Ein Machtkampf zwischen zwei Hauptaktionären des Unternehmens verursachte Unruhen. Der langjährige Mehrheitsaktionär Andreas Heeschen musste aufgrund einer Verpfändungstransaktion vor langer Zeit ein großes Aktienpaket an einen Franzosen und seine luxemburgische Finanzholding CDE verkaufen. CDE ist seit Juli verantwortlich.
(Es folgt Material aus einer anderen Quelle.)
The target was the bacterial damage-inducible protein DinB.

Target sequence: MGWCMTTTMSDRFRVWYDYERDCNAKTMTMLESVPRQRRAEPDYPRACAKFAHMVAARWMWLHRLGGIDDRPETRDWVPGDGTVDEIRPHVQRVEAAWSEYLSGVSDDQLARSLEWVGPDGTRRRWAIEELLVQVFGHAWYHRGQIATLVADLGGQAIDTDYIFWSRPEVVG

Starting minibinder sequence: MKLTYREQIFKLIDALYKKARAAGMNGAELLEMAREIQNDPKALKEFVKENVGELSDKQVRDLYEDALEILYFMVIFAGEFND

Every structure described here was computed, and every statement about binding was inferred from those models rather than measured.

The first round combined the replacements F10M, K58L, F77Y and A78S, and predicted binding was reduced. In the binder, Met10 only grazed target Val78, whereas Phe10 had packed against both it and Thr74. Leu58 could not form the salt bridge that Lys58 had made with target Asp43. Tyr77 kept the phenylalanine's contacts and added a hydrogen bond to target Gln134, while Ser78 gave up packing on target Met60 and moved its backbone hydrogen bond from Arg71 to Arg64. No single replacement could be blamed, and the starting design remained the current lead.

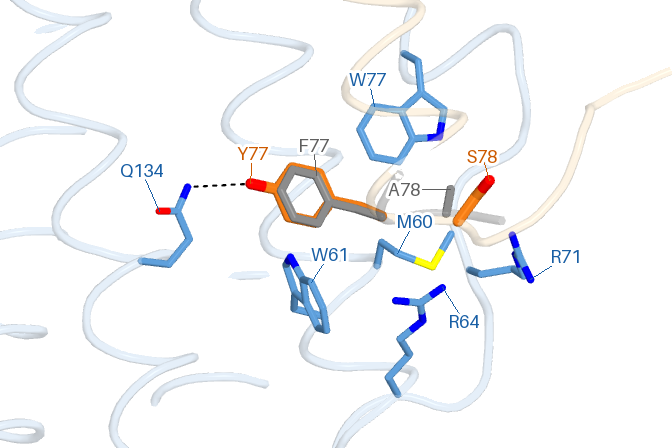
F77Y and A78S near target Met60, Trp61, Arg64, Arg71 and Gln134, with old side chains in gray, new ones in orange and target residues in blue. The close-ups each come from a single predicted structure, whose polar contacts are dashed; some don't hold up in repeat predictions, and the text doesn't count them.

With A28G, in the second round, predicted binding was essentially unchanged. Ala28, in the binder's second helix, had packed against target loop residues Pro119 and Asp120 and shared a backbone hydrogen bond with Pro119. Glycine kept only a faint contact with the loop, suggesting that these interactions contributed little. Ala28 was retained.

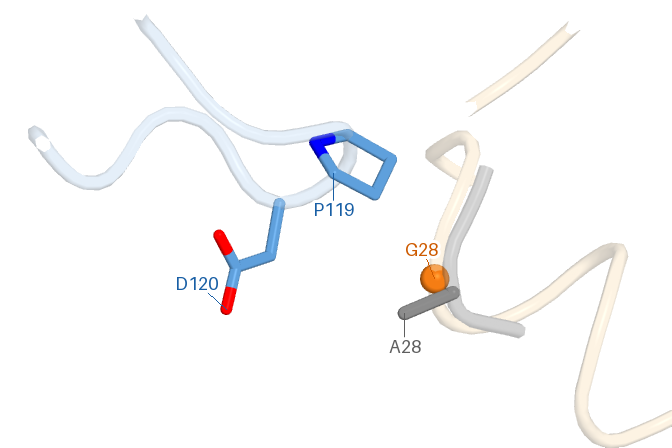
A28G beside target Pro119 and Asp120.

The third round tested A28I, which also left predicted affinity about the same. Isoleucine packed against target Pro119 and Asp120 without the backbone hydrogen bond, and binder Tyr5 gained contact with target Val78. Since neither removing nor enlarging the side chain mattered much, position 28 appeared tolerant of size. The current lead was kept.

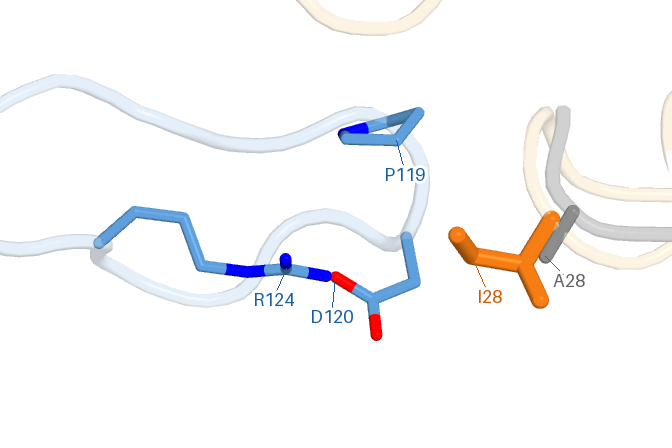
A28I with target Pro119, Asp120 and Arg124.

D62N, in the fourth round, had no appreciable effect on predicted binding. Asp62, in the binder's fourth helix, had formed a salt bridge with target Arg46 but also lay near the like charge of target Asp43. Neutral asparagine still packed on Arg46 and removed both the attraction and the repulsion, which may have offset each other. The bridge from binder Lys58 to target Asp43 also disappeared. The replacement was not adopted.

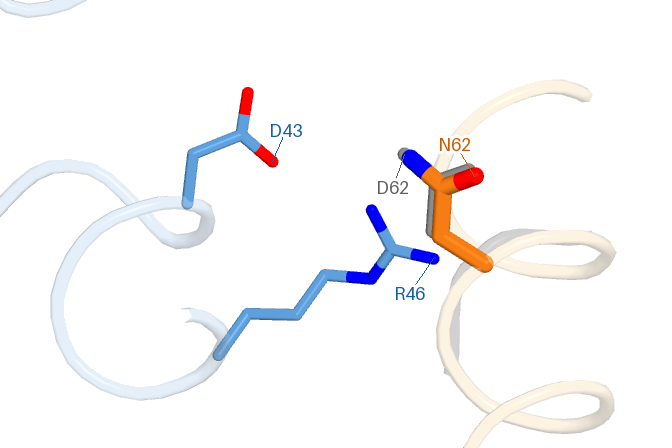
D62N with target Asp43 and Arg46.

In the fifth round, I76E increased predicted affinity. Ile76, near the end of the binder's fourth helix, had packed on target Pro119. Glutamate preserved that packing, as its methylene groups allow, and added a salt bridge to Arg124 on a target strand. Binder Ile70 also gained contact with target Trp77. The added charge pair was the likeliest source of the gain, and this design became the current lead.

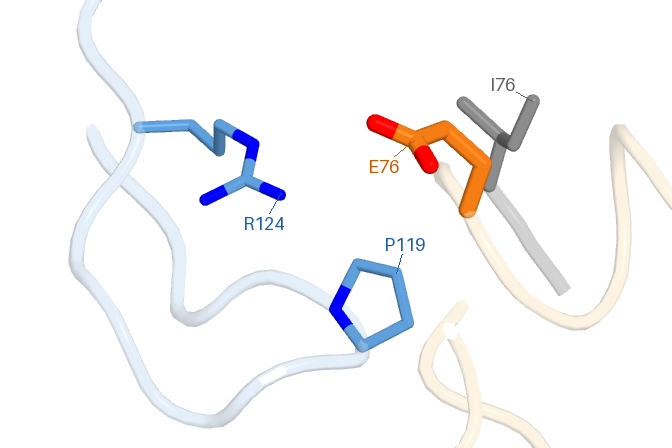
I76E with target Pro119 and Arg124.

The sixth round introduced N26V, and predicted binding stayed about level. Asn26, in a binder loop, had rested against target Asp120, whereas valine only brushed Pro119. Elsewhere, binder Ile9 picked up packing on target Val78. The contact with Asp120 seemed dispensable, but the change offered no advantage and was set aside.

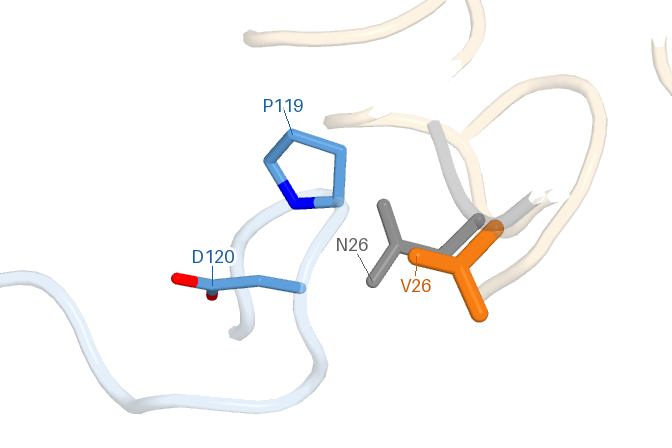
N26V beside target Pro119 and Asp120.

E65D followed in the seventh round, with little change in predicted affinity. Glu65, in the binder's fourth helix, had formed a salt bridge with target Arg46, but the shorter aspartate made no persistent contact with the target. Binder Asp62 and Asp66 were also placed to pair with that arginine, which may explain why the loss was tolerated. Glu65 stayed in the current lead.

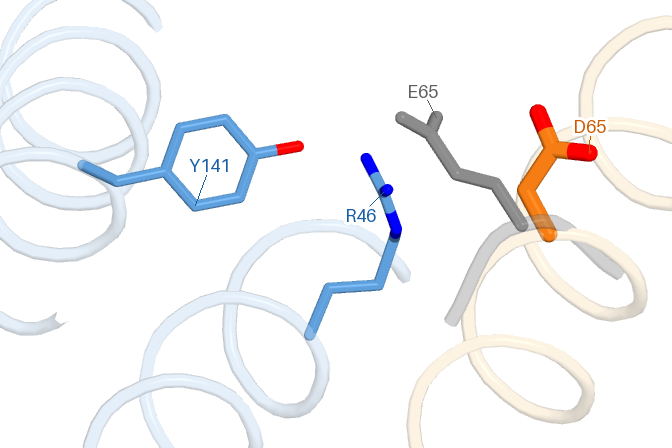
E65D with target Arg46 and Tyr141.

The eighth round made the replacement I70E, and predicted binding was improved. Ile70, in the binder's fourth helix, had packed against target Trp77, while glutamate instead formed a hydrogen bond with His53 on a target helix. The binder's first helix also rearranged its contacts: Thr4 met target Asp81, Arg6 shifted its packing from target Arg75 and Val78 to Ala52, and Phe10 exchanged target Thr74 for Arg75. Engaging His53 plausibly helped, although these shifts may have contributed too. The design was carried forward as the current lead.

Für H & K ist dies jedoch nicht das erste Mal, dass ein ausländischer Investor ein Vermögen feststellt: Bis 2002 war H & K im Besitz der britischen Verteidigungsfirma BAE Systems. 910 Mitarbeiter arbeiten am Firmensitz in Oberndorf im Schwarzwald und weitere 85 in den USA, wo H & K ein Waffenmontagewerk hat. Der amerikanische Markt hat in letzter Zeit an Bedeutung gewonnen und macht nun ein Viertel des konsolidierten Umsatzes aus. Deutschland macht immer noch ein Drittel des Umsatzes des Unternehmens aus – mit einem Abwärtstrend. Neben dem Hauptkunden, der Bundeswehr, wird die Polizei mit Waffen versorgt.